Nem kısaca hava içeresindeki su buharı miktarına verilen isimdir. Havadaki su buharı miktarının çok olduğu zamanlarda havayı nemli hava, hava içinde hiç su buharı olmadığı zamanlara ise kuru hava olarak tanımlarız.

Mutlak Nem

Mutlak nem, herhangi bir hava parseli içerisindeki su buharı miktarının parsel içerisindeki havanın hacmine oranı şeklinde ifade edilir. Diğer bir deyişle mutlak nem verilen bir hacmi çerisindeki su buharının ağırlığıdır ve birimi de gr/m3 olarak ifade edilir. Genelde birim hacimdeki su buharı miktarı cinsinden ifade edilir. Hava parseli atmosferde yükselirken veya alçalırken hava parselini çevreleyen atmosferde basınç değiştiği için, hava parseli içerisindeki su buharı miktarı değişmese bile hava parselinin hacmi değiştiği için mutlak nem miktarı değişecektir. Dolayısıyla mutlak nem havanın nem miktarını belirlemek için çok uygun değildir. O nedenle atmosferik çalışmalarda çok yaygın bir şekilde kullanılmaz.

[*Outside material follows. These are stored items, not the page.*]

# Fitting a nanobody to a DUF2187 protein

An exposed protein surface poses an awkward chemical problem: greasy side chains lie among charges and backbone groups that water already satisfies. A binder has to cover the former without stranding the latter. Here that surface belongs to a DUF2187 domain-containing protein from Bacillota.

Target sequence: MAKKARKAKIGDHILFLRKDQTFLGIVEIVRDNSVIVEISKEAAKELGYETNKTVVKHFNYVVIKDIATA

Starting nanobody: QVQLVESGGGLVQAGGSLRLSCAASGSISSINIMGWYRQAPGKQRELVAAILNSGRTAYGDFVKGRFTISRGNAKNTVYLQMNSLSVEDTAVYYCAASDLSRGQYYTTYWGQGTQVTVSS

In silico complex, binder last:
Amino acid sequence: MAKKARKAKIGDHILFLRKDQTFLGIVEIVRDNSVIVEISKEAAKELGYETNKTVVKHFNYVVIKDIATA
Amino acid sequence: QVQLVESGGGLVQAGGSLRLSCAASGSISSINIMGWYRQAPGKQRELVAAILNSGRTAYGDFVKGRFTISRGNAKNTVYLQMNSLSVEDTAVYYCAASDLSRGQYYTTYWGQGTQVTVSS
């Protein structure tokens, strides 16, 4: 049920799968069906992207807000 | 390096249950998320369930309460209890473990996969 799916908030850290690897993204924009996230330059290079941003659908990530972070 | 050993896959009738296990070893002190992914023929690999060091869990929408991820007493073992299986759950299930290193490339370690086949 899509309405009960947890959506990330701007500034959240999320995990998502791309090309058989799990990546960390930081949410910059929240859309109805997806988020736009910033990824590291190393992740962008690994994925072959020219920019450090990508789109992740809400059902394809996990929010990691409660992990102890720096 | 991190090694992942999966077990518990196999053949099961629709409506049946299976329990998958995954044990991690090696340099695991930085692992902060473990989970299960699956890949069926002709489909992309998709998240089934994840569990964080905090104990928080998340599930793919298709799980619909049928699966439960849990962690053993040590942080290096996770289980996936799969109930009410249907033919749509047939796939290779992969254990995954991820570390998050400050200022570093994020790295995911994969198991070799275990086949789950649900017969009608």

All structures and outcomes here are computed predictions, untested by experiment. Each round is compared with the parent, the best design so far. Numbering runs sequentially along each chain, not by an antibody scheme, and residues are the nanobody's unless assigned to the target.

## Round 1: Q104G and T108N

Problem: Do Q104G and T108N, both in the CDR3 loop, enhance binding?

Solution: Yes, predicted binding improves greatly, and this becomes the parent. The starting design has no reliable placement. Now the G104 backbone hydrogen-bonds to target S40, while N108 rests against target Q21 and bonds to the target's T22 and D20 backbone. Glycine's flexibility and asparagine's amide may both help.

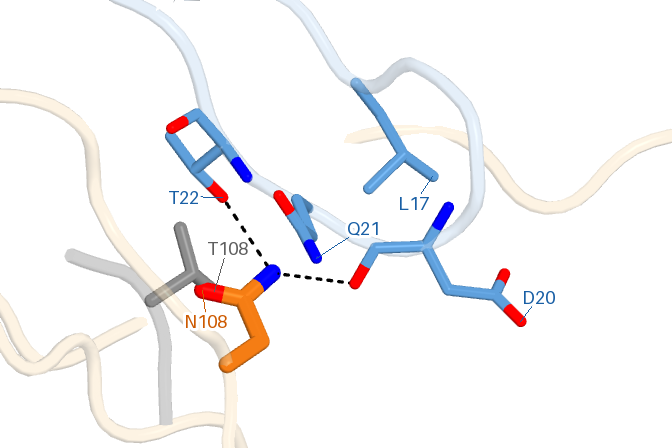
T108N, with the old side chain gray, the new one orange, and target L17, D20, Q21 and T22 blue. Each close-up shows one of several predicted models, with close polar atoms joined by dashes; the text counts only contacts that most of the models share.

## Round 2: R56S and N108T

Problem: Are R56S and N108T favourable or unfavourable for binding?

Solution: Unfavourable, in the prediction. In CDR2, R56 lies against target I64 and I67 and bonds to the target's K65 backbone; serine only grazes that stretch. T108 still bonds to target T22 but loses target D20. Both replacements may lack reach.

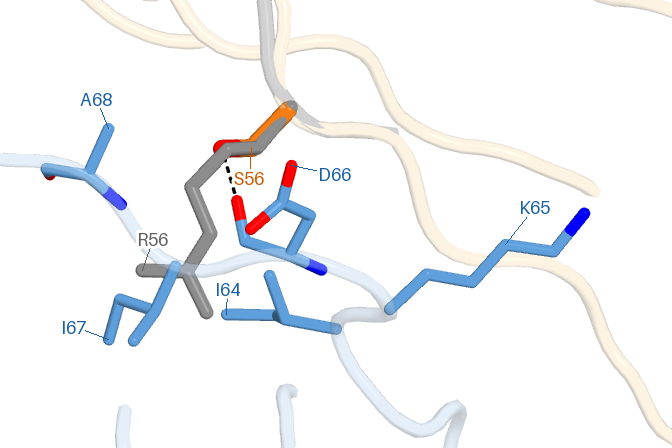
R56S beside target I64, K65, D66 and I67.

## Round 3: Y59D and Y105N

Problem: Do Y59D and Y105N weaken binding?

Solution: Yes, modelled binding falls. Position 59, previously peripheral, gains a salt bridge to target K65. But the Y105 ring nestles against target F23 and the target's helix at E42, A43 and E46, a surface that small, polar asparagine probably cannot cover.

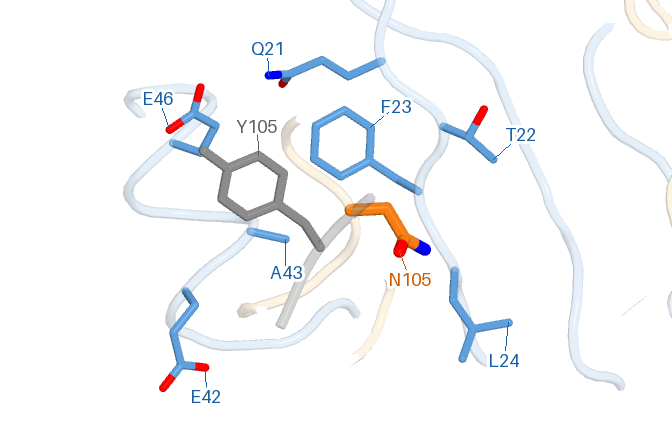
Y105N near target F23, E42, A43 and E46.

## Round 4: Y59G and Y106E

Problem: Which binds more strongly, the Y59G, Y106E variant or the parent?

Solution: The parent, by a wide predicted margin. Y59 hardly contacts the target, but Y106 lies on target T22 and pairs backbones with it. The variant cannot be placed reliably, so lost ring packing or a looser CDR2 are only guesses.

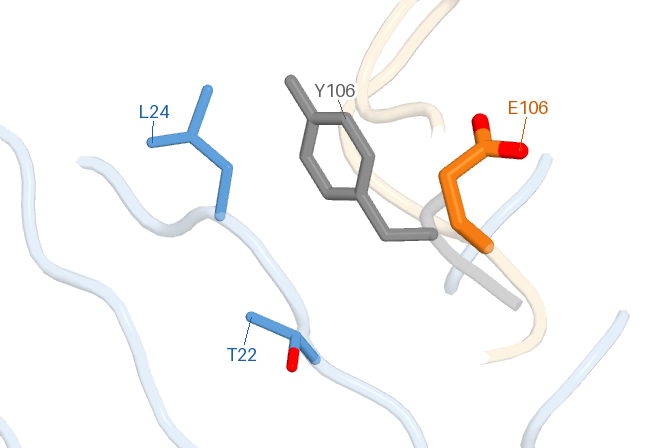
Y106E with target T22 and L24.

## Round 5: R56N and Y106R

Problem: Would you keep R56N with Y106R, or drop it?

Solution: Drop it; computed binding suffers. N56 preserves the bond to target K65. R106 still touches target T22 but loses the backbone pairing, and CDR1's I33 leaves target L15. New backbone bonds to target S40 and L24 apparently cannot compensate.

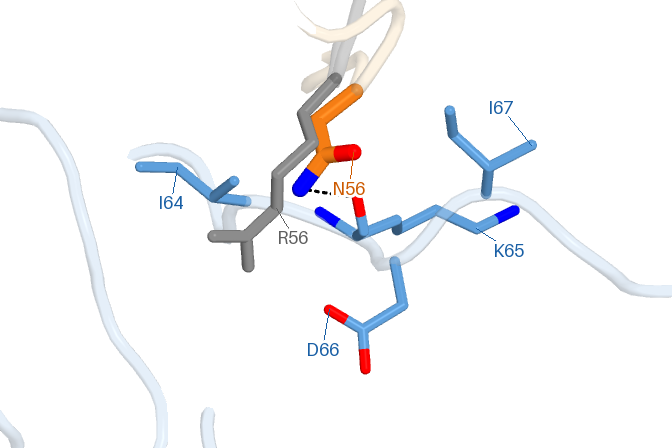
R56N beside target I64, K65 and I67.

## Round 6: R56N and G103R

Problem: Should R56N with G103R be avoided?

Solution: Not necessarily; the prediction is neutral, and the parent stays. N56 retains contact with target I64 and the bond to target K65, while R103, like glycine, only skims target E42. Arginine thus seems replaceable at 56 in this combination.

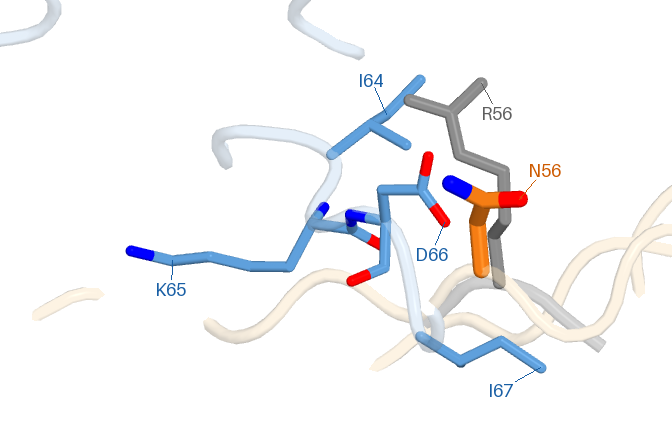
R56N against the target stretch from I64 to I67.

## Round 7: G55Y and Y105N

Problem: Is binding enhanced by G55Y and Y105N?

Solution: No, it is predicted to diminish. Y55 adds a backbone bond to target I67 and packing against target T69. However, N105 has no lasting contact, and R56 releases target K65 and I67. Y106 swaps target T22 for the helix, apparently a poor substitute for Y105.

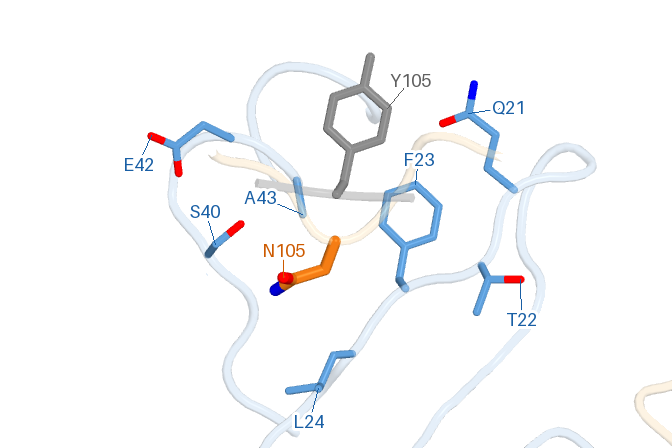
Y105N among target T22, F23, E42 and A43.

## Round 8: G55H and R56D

Özgül Nem ve Karışma Oranı

Özgül nem hava parseli içerisindeki su buharı miktarının, havanın (su buharı dâhil) toplam kütlesine oranı şeklinde tanımlanır. Havadaki nem miktarını ifade etmek için kullanılan bir diğer yöntem ise hava parseli içerisindeki su buharı kütlesinin parsel içerisinde su buharı olmadan yani parsel içerisindeki kuru havanın kütlesi ile karşılaştırmaktır. Bu yönteme ise karıştırma oranı adı verilir. Kuru havanın kütlesi, havanın toplam kütlesinden su buharının kütlesi çıkarılarak bulunur. Hem özgül nem hem de karışma oranı 1 kg hava içerisinde gram cinsinden su buharı miktarı olarak ifade edilir Havanın özgül nemi ve karışma oranı hava parseli içerisindeki su buharı miktarı değişmediği sürece sabittir. Çünkü hava parseli her ne kadar hareketi sırasında genişlese de veya büzüşse de içeriğindeki parçacık sayısı değişmeyeceği için özgül nem veya karışma oranı değişmeyecektir. Yani hava parselinin hacmindeki değişimler özgül nem ve karışma oranını etkilemez. Her iki kavram da su buharı miktarını daha doğru gösterdiği için atmosferik çalışmalarda çok yaygın bir biçimde kullanılırlar.

Su Buharı Basıncı

İçinde su buharı bulunan bir hava parselinin içerisinde havadaki diğer gazlara ilaveten hem sıvı su damlacıkları hem de su buharı molekülleri olacaktır. Parselin toplam basıncı, parsel içerisindeki tüm moleküllerin (sadece su buharı moleküllerinin değil) hava parselinin iç çeperlerine yapmış olduğu çarpışmaların sonucudur. Sadece su buharı moleküllerinin uyguladığı basınç ise gerçek su buharı basıncı (e) adını alır. Hava parseli içerisindeki su buharı moleküllerinin sayısını artırdığınızda su buharı basıncı artacaktır. Yüksek su buharı basıncı hava parseli içerisinde çok sayıda su buharı molekülü olduğunu, düşük su buharı basıncı da parsel içerisinde az sayıda su buharı molekülü olduğunu gösterir.

Bağıl Nem

Bağıl nem veya rölatif nem (RH), havanın gerçek su buharı miktarının aynı sıcaklık ve basınç şartları altında tutabileceği maksimum su buharı miktarına oranı olarak tanımlanır ve % olarak ifade edilir. Matematiksel olarak bağıl nem gerçek su buharı basıncının doymuş su buharı basıncına oranı olarak belirlenir. Havadaki bağıl nem miktarı iki şekilde değişebilir:

  1. Sıcaklık sabit tutulduğunda, havadaki su buharı miktarı değiştiği için değişebilir.
  2. Havadaki su buharı değişmez ama havanın sıcaklığı değiştiği için değişebilir.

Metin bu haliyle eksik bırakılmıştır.